Give the entries back exactly, dropping each image.

* **Exercise materials**
= = = = =

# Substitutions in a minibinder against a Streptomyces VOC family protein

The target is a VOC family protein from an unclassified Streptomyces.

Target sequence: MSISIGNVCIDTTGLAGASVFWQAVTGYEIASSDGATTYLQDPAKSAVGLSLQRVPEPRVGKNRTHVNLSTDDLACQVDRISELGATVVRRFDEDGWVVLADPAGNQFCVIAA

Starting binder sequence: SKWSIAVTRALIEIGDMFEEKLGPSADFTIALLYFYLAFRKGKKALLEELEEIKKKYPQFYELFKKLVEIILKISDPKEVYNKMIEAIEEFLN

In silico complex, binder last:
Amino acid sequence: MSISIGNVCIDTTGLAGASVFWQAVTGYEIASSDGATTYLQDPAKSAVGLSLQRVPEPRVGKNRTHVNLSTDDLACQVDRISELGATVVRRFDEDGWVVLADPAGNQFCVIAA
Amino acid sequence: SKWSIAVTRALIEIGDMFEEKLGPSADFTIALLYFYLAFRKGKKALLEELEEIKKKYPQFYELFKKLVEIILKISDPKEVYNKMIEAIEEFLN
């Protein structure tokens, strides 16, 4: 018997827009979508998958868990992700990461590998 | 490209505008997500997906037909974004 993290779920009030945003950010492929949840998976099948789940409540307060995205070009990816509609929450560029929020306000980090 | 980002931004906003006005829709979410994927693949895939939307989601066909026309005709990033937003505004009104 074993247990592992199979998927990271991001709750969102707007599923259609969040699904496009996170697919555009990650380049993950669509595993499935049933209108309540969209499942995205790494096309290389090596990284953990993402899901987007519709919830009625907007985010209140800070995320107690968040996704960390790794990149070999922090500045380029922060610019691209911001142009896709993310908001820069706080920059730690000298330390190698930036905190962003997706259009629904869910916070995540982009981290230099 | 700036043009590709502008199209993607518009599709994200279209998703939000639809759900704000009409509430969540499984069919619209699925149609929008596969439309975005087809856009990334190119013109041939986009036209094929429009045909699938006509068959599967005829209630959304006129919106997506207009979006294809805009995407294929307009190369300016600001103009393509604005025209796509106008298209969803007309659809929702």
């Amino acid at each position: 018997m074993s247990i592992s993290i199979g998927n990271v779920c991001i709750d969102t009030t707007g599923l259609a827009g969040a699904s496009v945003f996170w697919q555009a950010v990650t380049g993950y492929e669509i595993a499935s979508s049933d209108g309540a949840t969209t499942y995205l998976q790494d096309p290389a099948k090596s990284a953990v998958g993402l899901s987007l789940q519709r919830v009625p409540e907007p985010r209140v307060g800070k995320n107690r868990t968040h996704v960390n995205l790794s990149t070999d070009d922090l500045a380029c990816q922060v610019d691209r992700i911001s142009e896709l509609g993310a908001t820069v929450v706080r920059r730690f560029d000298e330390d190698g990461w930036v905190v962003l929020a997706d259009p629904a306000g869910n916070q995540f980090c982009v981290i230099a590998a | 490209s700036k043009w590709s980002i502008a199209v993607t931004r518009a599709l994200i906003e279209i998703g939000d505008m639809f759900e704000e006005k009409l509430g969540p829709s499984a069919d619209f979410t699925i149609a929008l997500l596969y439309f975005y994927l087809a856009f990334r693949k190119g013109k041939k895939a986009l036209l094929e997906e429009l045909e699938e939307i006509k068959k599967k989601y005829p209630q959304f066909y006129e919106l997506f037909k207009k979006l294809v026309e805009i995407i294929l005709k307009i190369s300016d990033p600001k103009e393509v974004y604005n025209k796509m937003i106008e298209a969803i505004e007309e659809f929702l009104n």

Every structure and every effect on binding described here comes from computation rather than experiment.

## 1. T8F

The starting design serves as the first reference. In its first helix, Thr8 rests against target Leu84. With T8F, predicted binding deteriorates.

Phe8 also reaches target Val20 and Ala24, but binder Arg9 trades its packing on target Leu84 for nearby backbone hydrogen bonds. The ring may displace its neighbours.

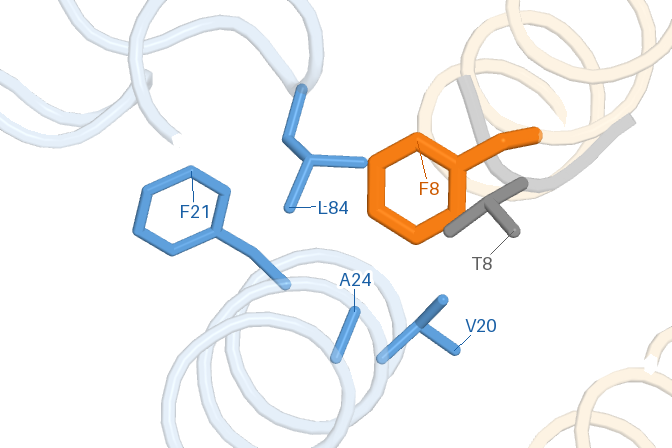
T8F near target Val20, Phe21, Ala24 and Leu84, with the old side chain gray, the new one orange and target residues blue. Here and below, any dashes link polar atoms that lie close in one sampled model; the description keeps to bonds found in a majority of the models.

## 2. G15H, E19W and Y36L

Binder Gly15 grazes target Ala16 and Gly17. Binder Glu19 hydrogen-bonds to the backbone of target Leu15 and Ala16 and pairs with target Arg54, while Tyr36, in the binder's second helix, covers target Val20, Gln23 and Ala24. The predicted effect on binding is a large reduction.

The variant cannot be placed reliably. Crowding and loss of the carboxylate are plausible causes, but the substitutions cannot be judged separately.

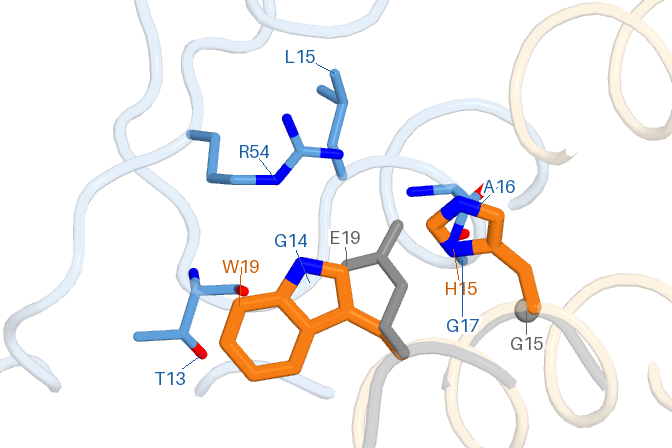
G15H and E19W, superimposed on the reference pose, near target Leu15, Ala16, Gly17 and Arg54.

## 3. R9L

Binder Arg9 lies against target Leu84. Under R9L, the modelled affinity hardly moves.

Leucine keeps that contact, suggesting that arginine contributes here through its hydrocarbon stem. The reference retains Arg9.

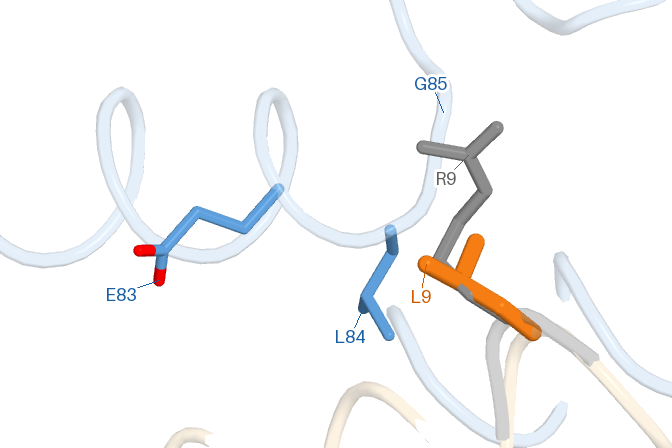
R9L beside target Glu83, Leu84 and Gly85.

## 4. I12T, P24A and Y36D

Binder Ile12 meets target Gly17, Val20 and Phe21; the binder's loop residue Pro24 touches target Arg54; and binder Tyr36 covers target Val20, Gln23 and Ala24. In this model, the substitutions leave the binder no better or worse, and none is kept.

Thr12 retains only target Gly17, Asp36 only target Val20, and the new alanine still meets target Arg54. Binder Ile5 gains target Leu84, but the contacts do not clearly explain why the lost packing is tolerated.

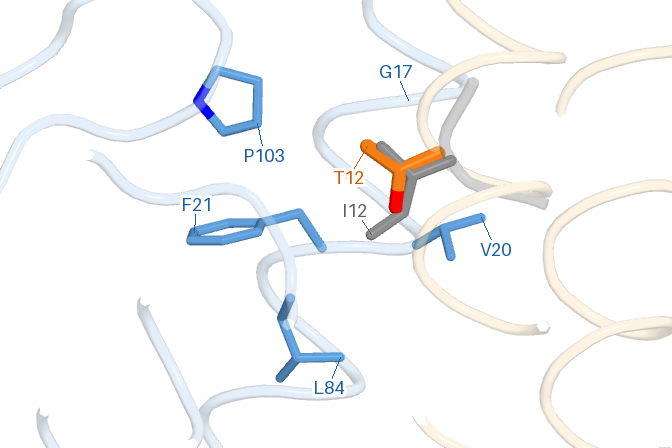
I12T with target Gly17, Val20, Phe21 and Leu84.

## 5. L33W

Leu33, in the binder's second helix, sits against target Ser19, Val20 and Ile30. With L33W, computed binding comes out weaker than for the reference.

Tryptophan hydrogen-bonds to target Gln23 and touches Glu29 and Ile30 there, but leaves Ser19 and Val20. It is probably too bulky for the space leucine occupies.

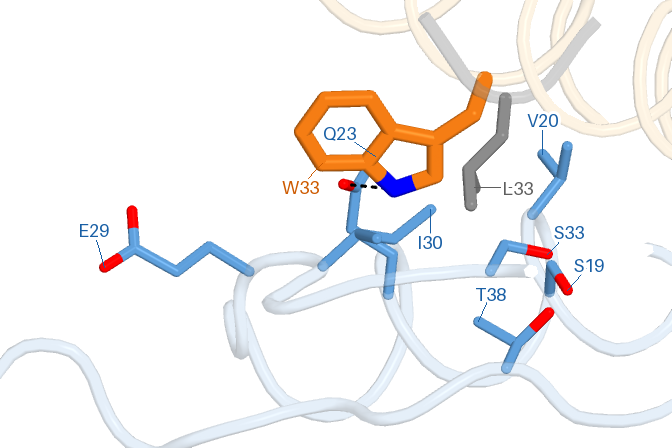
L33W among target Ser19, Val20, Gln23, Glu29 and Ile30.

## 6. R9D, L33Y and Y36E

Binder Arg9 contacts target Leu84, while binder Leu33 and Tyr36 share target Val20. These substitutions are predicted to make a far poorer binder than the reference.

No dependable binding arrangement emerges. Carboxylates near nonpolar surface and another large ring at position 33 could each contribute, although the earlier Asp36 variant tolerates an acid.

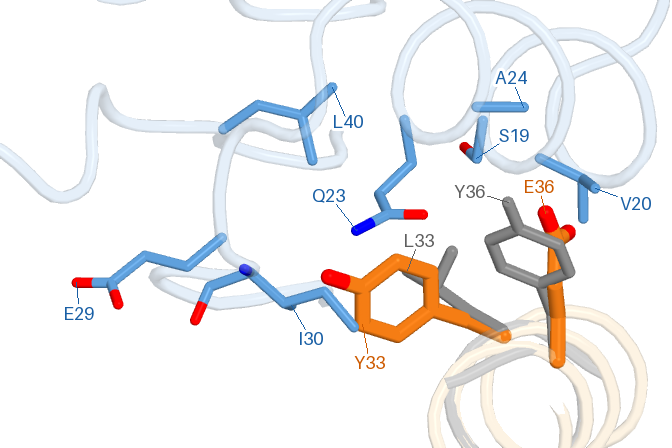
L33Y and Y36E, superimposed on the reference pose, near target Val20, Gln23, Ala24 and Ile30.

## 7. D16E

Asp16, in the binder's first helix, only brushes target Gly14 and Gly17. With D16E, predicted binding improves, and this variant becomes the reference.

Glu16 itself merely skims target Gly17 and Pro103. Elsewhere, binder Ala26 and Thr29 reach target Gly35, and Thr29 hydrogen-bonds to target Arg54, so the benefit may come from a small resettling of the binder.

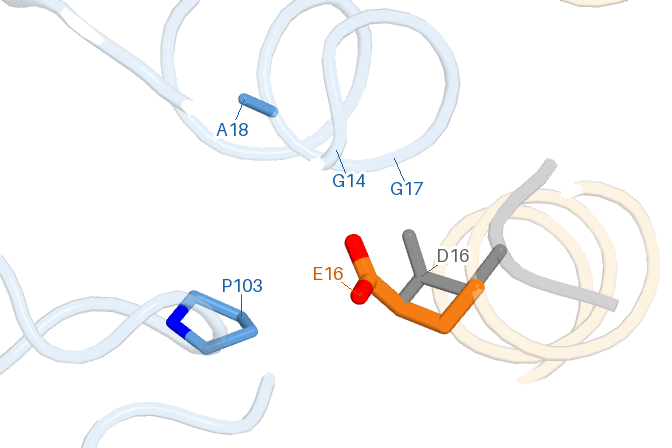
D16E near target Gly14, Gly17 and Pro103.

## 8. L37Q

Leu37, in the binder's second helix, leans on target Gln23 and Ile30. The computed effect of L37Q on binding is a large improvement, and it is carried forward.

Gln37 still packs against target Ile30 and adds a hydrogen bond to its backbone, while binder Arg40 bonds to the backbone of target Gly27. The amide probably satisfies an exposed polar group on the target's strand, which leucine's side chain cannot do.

= = = = =

* **Exercise result**
# Substitutions in a minibinder against a Streptomyces VOC family protein

The target is a VOC family protein from an unclassified Streptomyces.

Target sequence: MSISIGNVCIDTTGLAGASVFWQAVTGYEIASSDGATTYLQDPAKSAVGLSLQRVPEPRVGKNRTHVNLSTDDLACQVDRISELGATVVRRFDEDGWVVLADPAGNQFCVIAA

Starting binder sequence: SKWSIAVTRALIEIGDMFEEKLGPSADFTIALLYFYLAFRKGKKALLEELEEIKKKYPQFYELFKKLVEIILKISDPKEVYNKMIEAIEEFLN

In silico complex, binder last:
Amino acid sequence: MSISIGNVCIDTTGLAGASVFWQAVTGYEIASSDGATTYLQDPAKSAVGLSLQRVPEPRVGKNRTHVNLSTDDLACQVDRISELGATVVRRFDEDGWVVLADPAGNQFCVIAA
Amino acid sequence: SKWSIAVTRALIEIGDMFEEKLGPSADFTIALLYFYLAFRKGKKALLEELEEIKKKYPQFYELFKKLVEIILKISDPKEVYNKMIEAIEEFLN
């Protein structure tokens, strides 16, 4: 018997827009979508998958868990992700990461590998 | 490209505008997500997906037909974004 993290779920009030945003950010492929949840998976099948789940409540307060995205070009990816509609929450560029929020306000980090 | 980002931004906003006005829709979410994927693949895939939307989601066909026309005709990033937003505004009104 074993247990592992199979998927990271991001709750969102707007599923259609969040699904496009996170697919555009990650380049993950669509595993499935049933209108309540969209499942995205790494096309290389090596990284953990993402899901987007519709919830009625907007985010209140800070995320107690968040996704960390790794990149070999922090500045380029922060610019691209911001142009896709993310908001820069706080920059730690000298330390190698930036905190962003997706259009629904869910916070995540982009981290230099 | 700036043009590709502008199209993607518009599709994200279209998703939000639809759900704000009409509430969540499984069919619209699925149609929008596969439309975005087809856009990334190119013109041939986009036209094929429009045909699938006509068959599967005829209630959304006129919106997506207009979006294809805009995407294929307009190369300016600001103009393509604005025209796509106008298209969803007309659809929702």
């Amino acid at each position: 018997m074993s247990i592992s993290i199979g998927n990271v779920c991001i709750d969102t009030t707007g599923l259609a827009g969040a699904s496009v945003f996170w697919q555009a950010v990650t380049g993950y492929e669509i595993a499935s979508s049933d209108g309540a949840t969209t499942y995205l998976q790494d096309p290389a099948k090596s990284a953990v998958g993402l899901s987007l789940q519709r919830v009625p409540e907007p985010r209140v307060g800070k995320n107690r868990t968040h996704v960390n995205l790794s990149t070999d070009d922090l500045a380029c990816q922060v610019d691209r992700i911001s142009e896709l509609g993310a908001t820069v929450v706080r920059r730690f560029d000298e330390d190698g990461w930036v905190v962003l929020a997706d259009p629904a306000g869910n916070q995540f980090c982009v981290i230099a590998a | 490209s700036k043009w590709s980002i502008a199209v993607t931004r518009a599709l994200i906003e279209i998703g939000d505008m639809f759900e704000e006005k009409l509430g969540p829709s499984a069919d619209f979410t699925i149609a929008l997500l596969y439309f975005y994927l087809a856009f990334r693949k190119g013109k041939k895939a986009l036209l094929e997906e429009l045909e699938e939307i006509k068959k599967k989601y005829p209630q959304f066909y006129e919106l997506f037909k207009k979006l294809v026309e805009i995407i294929l005709k307009i190369s300016d990033p600001k103009e393509v974004y604005n025209k796509m937003i106008e298209a969803i505004e007309e659809f929702l009104n």

Every structure and every effect on binding described here comes from computation rather than experiment.

## 1. T8F

The starting design serves as the first reference. In its first helix, Thr8 rests against target Leu84. With T8F, predicted binding deteriorates.

Phe8 also reaches target Val20 and Ala24, but binder Arg9 trades its packing on target Leu84 for nearby backbone hydrogen bonds. The ring may displace its neighbours.

T8F near target Val20, Phe21, Ala24 and Leu84, with the old side chain gray, the new one orange and target residues blue. Here and below, any dashes link polar atoms that lie close in one sampled model; the description keeps to bonds found in a majority of the models.

## 2. G15H, E19W and Y36L

Binder Gly15 grazes target Ala16 and Gly17. Binder Glu19 hydrogen-bonds to the backbone of target Leu15 and Ala16 and pairs with target Arg54, while Tyr36, in the binder's second helix, covers target Val20, Gln23 and Ala24. The predicted effect on binding is a large reduction.

The variant cannot be placed reliably. Crowding and loss of the carboxylate are plausible causes, but the substitutions cannot be judged separately.

G15H and E19W, superimposed on the reference pose, near target Leu15, Ala16, Gly17 and Arg54.

## 3. R9L

Binder Arg9 lies against target Leu84. Under R9L, the modelled affinity hardly moves.

Leucine keeps that contact, suggesting that arginine contributes here through its hydrocarbon stem. The reference retains Arg9.

R9L beside target Glu83, Leu84 and Gly85.

## 4. I12T, P24A and Y36D

Binder Ile12 meets target Gly17, Val20 and Phe21; the binder's loop residue Pro24 touches target Arg54; and binder Tyr36 covers target Val20, Gln23 and Ala24. In this model, the substitutions leave the binder no better or worse, and none is kept.

Thr12 retains only target Gly17, Asp36 only target Val20, and the new alanine still meets target Arg54. Binder Ile5 gains target Leu84, but the contacts do not clearly explain why the lost packing is tolerated.

I12T with target Gly17, Val20, Phe21 and Leu84.

## 5. L33W

Leu33, in the binder's second helix, sits against target Ser19, Val20 and Ile30. With L33W, computed binding comes out weaker than for the reference.

Tryptophan hydrogen-bonds to target Gln23 and touches Glu29 and Ile30 there, but leaves Ser19 and Val20. It is probably too bulky for the space leucine occupies.

L33W among target Ser19, Val20, Gln23, Glu29 and Ile30.

## 6. R9D, L33Y and Y36E

Binder Arg9 contacts target Leu84, while binder Leu33 and Tyr36 share target Val20. These substitutions are predicted to make a far poorer binder than the reference.

No dependable binding arrangement emerges. Carboxylates near nonpolar surface and another large ring at position 33 could each contribute, although the earlier Asp36 variant tolerates an acid.

L33Y and Y36E, superimposed on the reference pose, near target Val20, Gln23, Ala24 and Ile30.

## 7. D16E

Asp16, in the binder's first helix, only brushes target Gly14 and Gly17. With D16E, predicted binding improves, and this variant becomes the reference.

Glu16 itself merely skims target Gly17 and Pro103. Elsewhere, binder Ala26 and Thr29 reach target Gly35, and Thr29 hydrogen-bonds to target Arg54, so the benefit may come from a small resettling of the binder.

D16E near target Gly14, Gly17 and Pro103.

## 8. L37Q

Leu37, in the binder's second helix, leans on target Gln23 and Ile30. The computed effect of L37Q on binding is a large improvement, and it is carried forward.

Gln37 still packs against target Ile30 and adds a hydrogen bond to its backbone, while binder Arg40 bonds to the backbone of target Gly27. The amide probably satisfies an exposed polar group on the target's strand, which leucine's side chain cannot do.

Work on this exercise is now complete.